Predicting the HMA-LMA status in marine sponges by machine learning
Moitinho-Silva, Lucas ; Steinert, Georg ; Nielsen, Shaun ; Hardoim, Cristiane C.P. ; Wu, Yu Chen ; McCormack, Grace P. ; López-Legentil, Susanna ; Marchant, Roman ; Webster, Nicole ; Thomas, Torsten ; Hentschel, Ute - \ 2017
Frontiers in Microbiology 8 (2017). - ISSN 1664-302X - 14 p.
16S rRNA gene - Marine sponges - Microbial diversity - Microbiome - Random forest - Symbiosis
The dichotomy between high microbial abundance (HMA) and low microbial abundance (LMA) sponges has been observed in sponge-microbe symbiosis, although the extent of this pattern remains poorly unknown. We characterized the differences between the microbiomes of HMA (n = 19) and LMA (n = 17) sponges (575 specimens) present in the Sponge Microbiome Project. HMA sponges were associated with richer and more diverse microbiomes than LMA sponges, as indicated by the comparison of alpha diversity metrics.

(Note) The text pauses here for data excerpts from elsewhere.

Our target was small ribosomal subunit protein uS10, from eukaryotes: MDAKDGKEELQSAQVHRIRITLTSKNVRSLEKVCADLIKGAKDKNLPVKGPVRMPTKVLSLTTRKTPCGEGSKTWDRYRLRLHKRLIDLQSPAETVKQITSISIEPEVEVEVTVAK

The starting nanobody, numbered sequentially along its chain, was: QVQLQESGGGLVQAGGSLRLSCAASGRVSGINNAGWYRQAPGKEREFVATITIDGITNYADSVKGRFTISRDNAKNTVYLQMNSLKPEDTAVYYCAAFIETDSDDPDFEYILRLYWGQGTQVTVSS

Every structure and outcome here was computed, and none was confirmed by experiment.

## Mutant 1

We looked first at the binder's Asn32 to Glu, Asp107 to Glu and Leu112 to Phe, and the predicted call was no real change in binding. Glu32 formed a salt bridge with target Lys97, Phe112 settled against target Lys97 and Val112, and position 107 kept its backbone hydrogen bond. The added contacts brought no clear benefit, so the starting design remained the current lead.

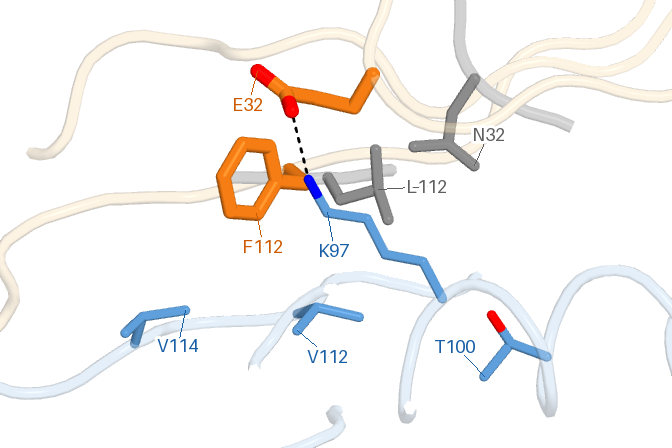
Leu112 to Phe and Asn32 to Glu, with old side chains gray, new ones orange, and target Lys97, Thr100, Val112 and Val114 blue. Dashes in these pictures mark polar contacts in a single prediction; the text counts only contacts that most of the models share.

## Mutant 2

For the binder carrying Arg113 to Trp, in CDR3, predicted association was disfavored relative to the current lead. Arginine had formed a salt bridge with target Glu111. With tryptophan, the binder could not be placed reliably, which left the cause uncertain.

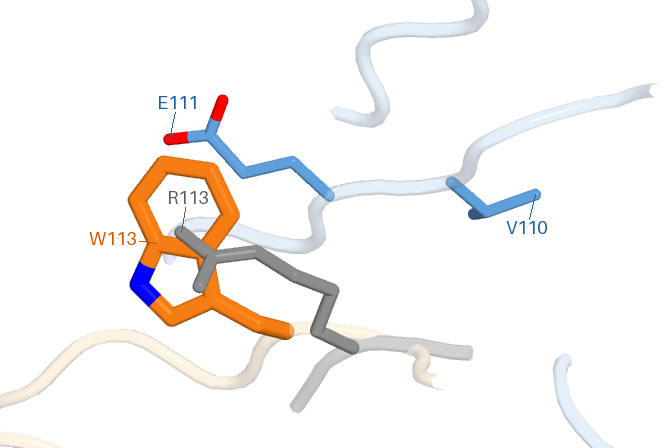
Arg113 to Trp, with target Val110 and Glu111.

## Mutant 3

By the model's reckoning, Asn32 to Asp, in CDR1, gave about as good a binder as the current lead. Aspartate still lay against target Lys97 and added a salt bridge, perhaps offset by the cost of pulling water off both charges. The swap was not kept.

Microbial community structures differed between HMA and LMA sponges considering Operational Taxonomic Units (OTU) abundances and across microbial taxonomic levels, from phylum to species. The largest proportion of microbiome variation was explained by the host identity. Several phyla, classes, and OTUs were found differentially abundant in either group, which were considered "HMA indicators" and "LMA indicators." Machine learning algorithms (classifiers) were trained to predict the HMA-LMA status of sponges. Among nine different classifiers, higher performances were achieved by Random Forest trained with phylum and class abundances. Random Forest with optimized parameters predicted the HMA-LMA status of additional 135 sponge species (1,232 specimens) without a priori knowledge. These sponges were grouped in four clusters, from which the largest two were composed of species consistently predicted as HMA (n = 44) and LMA (n = 74). In summary, our analyses shown distinct features of the microbial communities associated with HMA and LMA sponges. The prediction of the HMA-LMA status based on the microbiome profiles of sponges demonstrates the application of machine learning to explore patterns of host-associated microbial communities.